Peptide quantitation of proteins expressed by C and S MAP strains under iron-replete conditions: Reporter ion regions (114 - 117 m/z) of peptide tandem mass spectrum from iTRAQ labeled peptides from the (A) 35-kDa major membrane protein (MAP2121c) and (B) BfrA, and the intergenic regions of MAP1508-1509 and MAP2566-2567c. Quantitation of peptides and inferred proteins are made from relative peak areas of reporter ions. Several unique peptides (>95% confidence) were mapped to each protein. However, only one representative peptide is shown for each protein. Peptides obtained from cattle MAP cultures grown in iron-replete and iron-limiting medium were labeled with 114 and 115 reporter ions, respectively. Peptides obtained from sheep MAP cultures grown in iron-replete and iron-limiting medium were labeled with 116 and 117 reporter ions, respectively. The peptide sequences and shown in the parenthesis and the red dashed line illustrates the reporter ion relative peak intensities. MAP2121c alone was upregulated in the sheep MAP strain under iron-replete conditions.

Figure 4

Proteins expressed by type II MAP under iron-replete conditions: Proteins upregulated in cattle MAP strain whereas downregulated in sheep strain in the presence of iron. Fold change for each target is calculated and represented as a ratio of iron-replete/iron-limitation. A negative fold change represents repression and a positive fold change indicates de-repression of that particular target gene in the presence of iron.
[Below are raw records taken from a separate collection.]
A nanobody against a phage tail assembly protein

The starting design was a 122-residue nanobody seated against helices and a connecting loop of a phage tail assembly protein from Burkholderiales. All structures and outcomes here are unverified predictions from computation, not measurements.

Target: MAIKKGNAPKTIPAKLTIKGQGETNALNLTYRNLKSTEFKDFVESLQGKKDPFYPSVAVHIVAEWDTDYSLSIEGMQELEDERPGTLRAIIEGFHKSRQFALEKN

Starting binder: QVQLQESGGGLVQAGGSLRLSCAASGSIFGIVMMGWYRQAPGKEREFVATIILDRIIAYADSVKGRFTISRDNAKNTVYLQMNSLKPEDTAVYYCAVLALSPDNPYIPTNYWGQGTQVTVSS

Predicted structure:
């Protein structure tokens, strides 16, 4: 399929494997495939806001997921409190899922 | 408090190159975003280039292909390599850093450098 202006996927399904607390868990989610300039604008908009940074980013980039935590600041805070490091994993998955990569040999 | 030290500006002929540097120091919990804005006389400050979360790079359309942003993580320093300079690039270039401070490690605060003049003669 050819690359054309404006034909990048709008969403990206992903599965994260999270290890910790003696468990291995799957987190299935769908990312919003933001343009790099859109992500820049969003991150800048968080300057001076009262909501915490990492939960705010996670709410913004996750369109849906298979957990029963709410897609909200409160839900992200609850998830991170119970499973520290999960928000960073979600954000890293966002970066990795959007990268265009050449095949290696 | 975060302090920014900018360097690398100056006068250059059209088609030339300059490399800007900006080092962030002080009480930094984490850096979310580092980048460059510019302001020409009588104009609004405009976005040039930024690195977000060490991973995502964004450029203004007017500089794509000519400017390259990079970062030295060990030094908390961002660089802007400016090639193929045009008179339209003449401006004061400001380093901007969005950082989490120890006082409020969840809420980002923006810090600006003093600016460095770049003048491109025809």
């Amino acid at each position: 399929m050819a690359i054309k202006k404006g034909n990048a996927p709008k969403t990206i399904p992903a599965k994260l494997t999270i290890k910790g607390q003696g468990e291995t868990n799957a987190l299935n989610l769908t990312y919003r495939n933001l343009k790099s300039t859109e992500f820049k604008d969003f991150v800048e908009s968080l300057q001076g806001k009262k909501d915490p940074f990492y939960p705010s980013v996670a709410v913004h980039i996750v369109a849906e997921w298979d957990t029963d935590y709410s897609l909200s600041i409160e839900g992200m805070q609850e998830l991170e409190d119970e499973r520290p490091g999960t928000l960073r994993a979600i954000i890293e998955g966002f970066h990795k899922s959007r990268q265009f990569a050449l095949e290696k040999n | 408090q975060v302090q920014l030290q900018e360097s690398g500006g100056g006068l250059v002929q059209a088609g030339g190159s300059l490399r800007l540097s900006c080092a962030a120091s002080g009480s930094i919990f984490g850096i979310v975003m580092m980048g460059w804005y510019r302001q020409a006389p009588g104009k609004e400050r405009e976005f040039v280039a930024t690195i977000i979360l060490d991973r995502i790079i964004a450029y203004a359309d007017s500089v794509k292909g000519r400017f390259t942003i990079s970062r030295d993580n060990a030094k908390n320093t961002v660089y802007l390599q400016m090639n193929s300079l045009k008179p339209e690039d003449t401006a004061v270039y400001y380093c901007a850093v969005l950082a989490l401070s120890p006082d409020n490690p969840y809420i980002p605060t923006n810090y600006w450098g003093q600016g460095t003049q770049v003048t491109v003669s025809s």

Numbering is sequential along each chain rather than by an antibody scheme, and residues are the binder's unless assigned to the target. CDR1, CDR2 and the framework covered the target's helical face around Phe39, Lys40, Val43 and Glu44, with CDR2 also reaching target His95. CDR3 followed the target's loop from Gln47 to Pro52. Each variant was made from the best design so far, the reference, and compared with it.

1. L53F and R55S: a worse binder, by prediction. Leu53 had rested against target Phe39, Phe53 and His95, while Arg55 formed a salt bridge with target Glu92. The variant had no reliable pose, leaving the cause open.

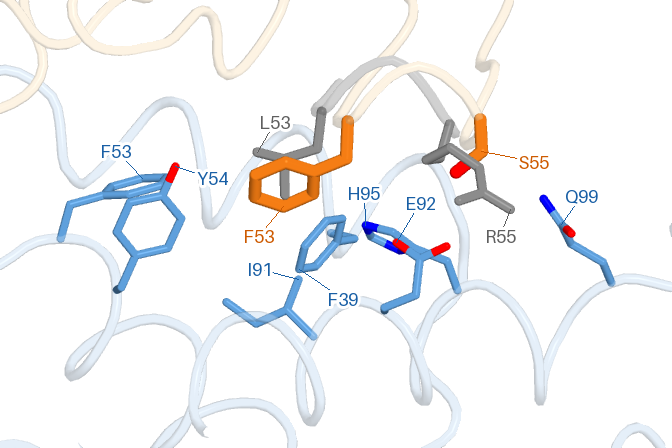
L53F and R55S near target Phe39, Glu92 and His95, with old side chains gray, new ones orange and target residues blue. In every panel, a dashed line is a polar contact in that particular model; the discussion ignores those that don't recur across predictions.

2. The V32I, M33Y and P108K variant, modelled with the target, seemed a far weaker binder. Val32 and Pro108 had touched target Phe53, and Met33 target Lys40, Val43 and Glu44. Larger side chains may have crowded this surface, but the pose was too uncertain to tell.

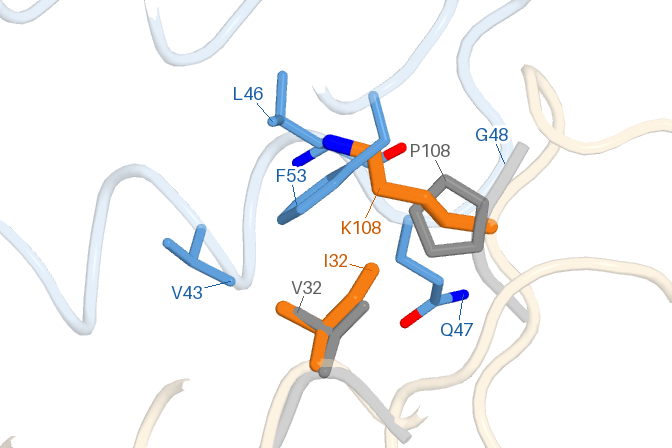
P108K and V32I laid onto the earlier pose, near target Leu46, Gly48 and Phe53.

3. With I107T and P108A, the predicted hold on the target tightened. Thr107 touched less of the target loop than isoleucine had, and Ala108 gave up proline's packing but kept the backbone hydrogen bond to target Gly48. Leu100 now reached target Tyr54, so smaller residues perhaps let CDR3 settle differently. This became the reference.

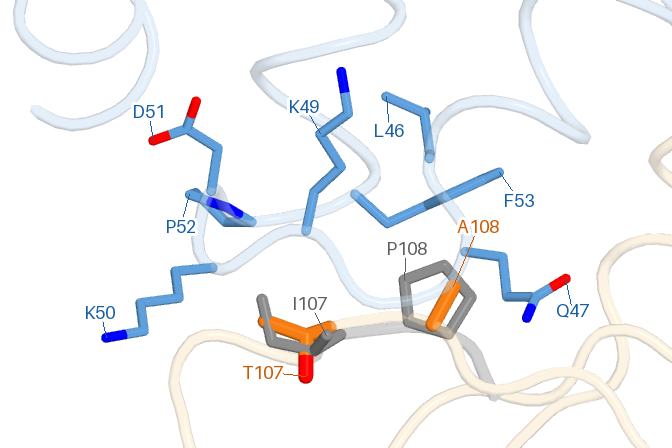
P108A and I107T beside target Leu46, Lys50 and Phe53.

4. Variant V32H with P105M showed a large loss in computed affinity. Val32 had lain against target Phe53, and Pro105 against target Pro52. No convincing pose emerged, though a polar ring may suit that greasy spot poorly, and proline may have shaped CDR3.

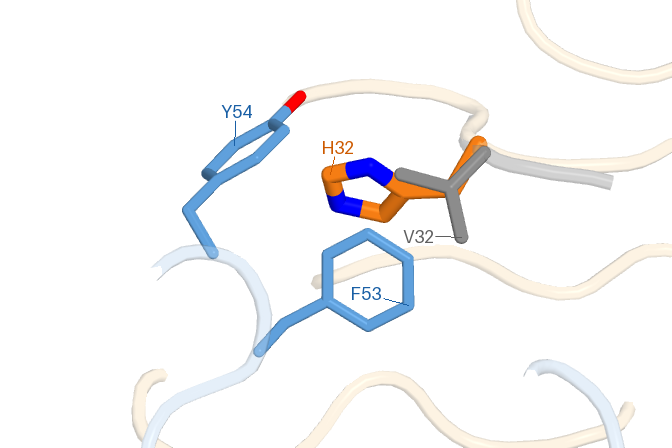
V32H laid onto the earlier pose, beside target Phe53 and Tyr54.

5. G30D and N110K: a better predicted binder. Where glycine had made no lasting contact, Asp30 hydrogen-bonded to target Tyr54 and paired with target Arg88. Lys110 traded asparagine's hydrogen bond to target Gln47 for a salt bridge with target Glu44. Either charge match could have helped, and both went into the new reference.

MhuD = mycobacterial heme utilization, degrader; USP = universal stress protein; CHP = conserved hypothetical protein; MIHF = mycobacterial integration host factor; CsbD = general stress response protein

Figure 5

Iron dependent metabolic programming in cattle and sheep MAP: Under iron-replete conditions, there is upregulation of ribosomal proteins, bacterioferritin, mycobacterial heme, utilization and degrader proteins in cattle strain alone. Under iron limiting conditions, siderophore synthesis and transport genes are upregulated in both cattleI and sheep MAP strains. However, under iron limitation there is downregulation of aconitase, succinate dehydrogenases and superoxide dismutase in cattle MAP strain alone. This suggests an iron-sparing response exclusively in cattle but not sheep strain.